In one embodiment, a “core-flow” process may be used with the embodiments discussed herein to control and manage (e.g. cool) the temperature of the stream of production fluid 35. Core-flow may include the pumping of a greater viscosity liquid through a core that is surrounded by a lesser viscosity liquid. The greater viscosity liquid may include hydrocarbons or other wellbore produced fluids, such as the production fluids 35. The lesser viscosity liquid may include the cooling fluid 15, such as water. The core-flow may be established by injecting the less viscous liquid, such as water, around the greater viscous liquid while it is being pumped through a tubular. For example, water may be injected into the production tubing 30 to form a surrounding cooling layer about the core stream of production fluids 35 while being pumped to the surface. The lesser viscosity fluid may be injected into the production tubing 30 at any location along its length, including, but not limited, to above or below the pump 50 and/or above or below the sealing member 45.
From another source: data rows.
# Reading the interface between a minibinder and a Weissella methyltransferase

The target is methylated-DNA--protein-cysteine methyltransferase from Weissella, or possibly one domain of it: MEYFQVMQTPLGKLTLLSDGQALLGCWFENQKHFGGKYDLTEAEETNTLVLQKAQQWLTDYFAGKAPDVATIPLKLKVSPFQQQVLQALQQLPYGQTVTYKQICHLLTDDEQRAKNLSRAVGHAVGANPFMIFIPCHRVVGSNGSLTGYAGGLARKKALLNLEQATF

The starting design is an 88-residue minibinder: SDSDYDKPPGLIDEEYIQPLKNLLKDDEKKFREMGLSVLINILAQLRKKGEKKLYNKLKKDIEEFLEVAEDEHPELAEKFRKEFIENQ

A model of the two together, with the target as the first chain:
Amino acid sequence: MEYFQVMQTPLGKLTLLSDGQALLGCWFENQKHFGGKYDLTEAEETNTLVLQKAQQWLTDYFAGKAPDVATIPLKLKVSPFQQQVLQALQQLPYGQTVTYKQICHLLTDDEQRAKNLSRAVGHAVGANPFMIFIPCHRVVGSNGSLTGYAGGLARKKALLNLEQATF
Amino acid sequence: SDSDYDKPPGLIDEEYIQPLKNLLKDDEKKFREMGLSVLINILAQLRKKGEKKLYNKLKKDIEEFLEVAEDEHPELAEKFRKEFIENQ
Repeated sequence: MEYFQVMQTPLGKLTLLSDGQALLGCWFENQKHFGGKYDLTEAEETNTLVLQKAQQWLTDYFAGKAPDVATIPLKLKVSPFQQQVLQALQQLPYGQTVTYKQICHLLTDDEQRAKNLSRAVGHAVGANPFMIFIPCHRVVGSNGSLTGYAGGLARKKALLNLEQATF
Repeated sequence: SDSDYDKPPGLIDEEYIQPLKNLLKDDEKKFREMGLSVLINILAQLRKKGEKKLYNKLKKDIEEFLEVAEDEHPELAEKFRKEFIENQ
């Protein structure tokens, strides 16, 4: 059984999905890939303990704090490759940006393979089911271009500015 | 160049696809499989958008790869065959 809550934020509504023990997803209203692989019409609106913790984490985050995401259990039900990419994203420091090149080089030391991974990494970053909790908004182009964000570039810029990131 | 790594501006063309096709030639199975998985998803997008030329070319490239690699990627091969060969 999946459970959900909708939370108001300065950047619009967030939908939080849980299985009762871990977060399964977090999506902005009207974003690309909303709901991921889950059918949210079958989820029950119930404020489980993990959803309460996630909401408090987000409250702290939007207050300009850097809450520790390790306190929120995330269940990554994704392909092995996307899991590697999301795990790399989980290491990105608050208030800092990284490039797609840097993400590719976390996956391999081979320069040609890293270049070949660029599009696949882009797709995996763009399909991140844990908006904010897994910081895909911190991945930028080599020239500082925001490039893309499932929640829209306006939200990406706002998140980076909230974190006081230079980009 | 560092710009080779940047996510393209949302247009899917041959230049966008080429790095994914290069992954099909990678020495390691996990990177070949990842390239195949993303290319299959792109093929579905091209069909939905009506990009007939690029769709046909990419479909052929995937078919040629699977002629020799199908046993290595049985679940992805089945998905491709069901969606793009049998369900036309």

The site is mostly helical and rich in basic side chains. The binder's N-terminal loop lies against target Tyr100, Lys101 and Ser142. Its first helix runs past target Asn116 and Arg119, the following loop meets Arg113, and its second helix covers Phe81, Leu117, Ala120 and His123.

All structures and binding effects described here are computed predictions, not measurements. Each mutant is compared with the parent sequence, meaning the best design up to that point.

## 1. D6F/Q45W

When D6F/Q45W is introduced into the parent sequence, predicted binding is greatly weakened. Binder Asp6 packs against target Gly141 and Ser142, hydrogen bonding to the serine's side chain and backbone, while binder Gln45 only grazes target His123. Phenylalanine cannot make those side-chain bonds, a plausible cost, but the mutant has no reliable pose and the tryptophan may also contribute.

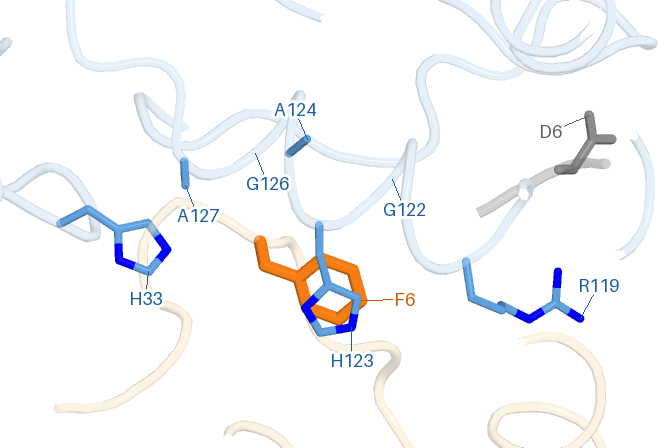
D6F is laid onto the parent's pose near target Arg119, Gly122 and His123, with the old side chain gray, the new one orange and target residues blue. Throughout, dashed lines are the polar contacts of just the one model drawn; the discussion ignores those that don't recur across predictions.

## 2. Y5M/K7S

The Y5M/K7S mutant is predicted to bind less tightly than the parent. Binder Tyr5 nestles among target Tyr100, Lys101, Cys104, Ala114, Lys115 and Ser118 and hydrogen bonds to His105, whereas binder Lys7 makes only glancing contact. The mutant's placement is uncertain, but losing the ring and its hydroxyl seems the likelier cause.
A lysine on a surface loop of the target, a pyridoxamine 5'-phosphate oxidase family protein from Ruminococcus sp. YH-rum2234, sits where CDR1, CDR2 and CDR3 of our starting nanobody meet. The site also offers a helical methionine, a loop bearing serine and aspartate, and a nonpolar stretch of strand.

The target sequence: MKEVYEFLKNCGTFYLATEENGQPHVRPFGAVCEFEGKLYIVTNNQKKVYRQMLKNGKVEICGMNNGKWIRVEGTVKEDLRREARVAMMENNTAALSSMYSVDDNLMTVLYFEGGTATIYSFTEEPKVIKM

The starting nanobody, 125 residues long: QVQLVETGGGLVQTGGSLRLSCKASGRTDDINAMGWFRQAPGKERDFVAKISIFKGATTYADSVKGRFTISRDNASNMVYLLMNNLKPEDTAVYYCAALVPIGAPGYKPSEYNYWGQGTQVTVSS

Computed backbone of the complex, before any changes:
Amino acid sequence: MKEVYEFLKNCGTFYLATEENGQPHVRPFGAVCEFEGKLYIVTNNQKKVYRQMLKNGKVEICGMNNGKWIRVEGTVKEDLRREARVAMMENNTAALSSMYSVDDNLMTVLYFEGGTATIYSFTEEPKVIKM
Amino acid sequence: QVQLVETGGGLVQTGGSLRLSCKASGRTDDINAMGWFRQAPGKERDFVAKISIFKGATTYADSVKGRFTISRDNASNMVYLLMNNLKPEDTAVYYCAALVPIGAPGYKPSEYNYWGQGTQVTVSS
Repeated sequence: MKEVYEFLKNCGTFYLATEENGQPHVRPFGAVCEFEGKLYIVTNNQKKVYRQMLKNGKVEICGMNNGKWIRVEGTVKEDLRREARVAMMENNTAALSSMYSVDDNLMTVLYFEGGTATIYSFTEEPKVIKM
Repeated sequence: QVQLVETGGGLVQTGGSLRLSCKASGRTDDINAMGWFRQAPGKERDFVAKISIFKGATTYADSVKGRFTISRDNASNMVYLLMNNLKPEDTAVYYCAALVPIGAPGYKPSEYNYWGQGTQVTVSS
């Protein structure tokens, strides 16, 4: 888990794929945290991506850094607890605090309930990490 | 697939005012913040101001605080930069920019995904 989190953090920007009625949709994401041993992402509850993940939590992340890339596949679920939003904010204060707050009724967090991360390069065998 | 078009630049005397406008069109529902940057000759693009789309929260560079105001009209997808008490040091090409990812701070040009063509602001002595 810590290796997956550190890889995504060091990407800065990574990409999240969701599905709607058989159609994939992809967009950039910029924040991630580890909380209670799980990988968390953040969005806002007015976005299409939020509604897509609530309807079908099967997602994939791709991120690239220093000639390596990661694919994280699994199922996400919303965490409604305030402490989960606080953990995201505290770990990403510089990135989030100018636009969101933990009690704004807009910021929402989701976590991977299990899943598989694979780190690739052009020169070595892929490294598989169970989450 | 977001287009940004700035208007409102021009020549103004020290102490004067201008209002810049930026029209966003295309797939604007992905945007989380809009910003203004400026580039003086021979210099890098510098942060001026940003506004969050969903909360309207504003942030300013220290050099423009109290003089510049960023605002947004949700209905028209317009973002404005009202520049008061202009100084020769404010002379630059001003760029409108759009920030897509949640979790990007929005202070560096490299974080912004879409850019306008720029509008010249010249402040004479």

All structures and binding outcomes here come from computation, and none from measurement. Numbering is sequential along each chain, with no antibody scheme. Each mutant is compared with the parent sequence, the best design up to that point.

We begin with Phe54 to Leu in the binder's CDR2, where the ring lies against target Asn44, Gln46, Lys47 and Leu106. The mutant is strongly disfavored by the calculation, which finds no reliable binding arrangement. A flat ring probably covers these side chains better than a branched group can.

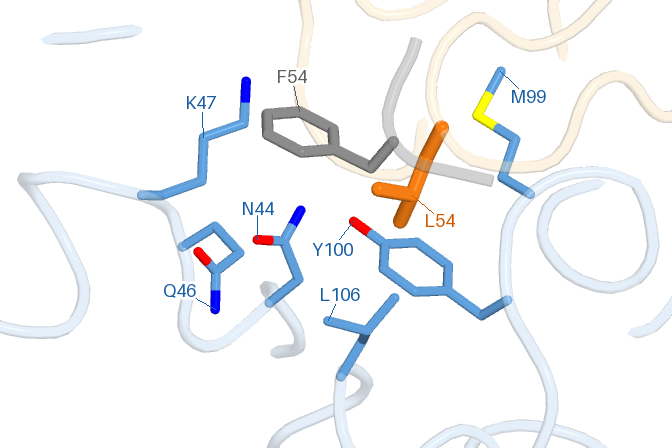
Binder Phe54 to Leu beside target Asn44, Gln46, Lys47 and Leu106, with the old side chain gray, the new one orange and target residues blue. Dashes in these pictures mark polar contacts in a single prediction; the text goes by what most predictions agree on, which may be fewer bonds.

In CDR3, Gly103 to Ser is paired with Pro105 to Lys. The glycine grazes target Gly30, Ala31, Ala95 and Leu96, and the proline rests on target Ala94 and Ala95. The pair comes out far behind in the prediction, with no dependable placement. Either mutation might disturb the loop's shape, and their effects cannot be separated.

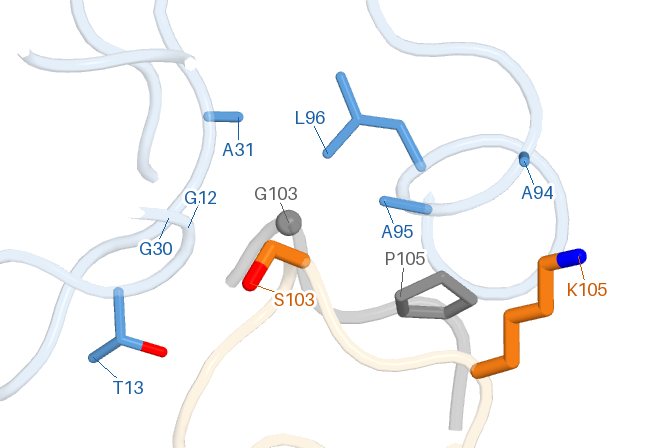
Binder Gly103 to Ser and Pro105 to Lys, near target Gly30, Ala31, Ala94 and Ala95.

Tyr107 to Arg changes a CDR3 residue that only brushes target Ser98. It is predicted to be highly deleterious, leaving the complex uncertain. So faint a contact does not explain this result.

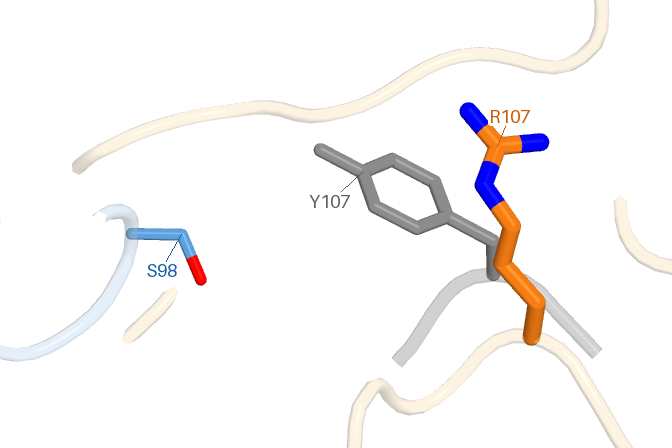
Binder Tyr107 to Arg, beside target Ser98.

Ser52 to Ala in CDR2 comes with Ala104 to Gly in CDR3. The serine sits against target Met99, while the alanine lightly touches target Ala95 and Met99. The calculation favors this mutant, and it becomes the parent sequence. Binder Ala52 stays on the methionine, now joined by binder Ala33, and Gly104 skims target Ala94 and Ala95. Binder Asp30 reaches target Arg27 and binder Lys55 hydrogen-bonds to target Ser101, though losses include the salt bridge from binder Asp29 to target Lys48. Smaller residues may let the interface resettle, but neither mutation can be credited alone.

In one embodiment, one or more temperature measurement devices, such as thermocouples or other types of sensors, may be disposed at the wellhead 10 and/or at one or more locations along the length of the casing/tubing 26, 28, 30 for measuring and monitoring the wellbore 20 temperatures. In one embodiment, the temperature of the fluids 15, 35 may be measured and monitored as they are flowing into and out of the wellbore 20. The measured temperature data may assist in optimally controlling and maintaining of the wellbore 20 temperatures adjacent the geological formation 22.
Embodiments of the invention may be used for different but similar purpose applications where heat loss from a wellbore needs to be limited. Embodiments of the invention are applicable to both injection wells and production wells installed in an offshore environment from an offshore platform or other floating drilling and producing system. Embodiments of the invention are configurable by altering the layout of the systems for deeper geological formations not extending all the way to the surface.
While the foregoing is directed to embodiments of the invention, other and further embodiments of the invention may be devised without departing from the basic scope thereof, and the scope thereof is determined by the claims that follow.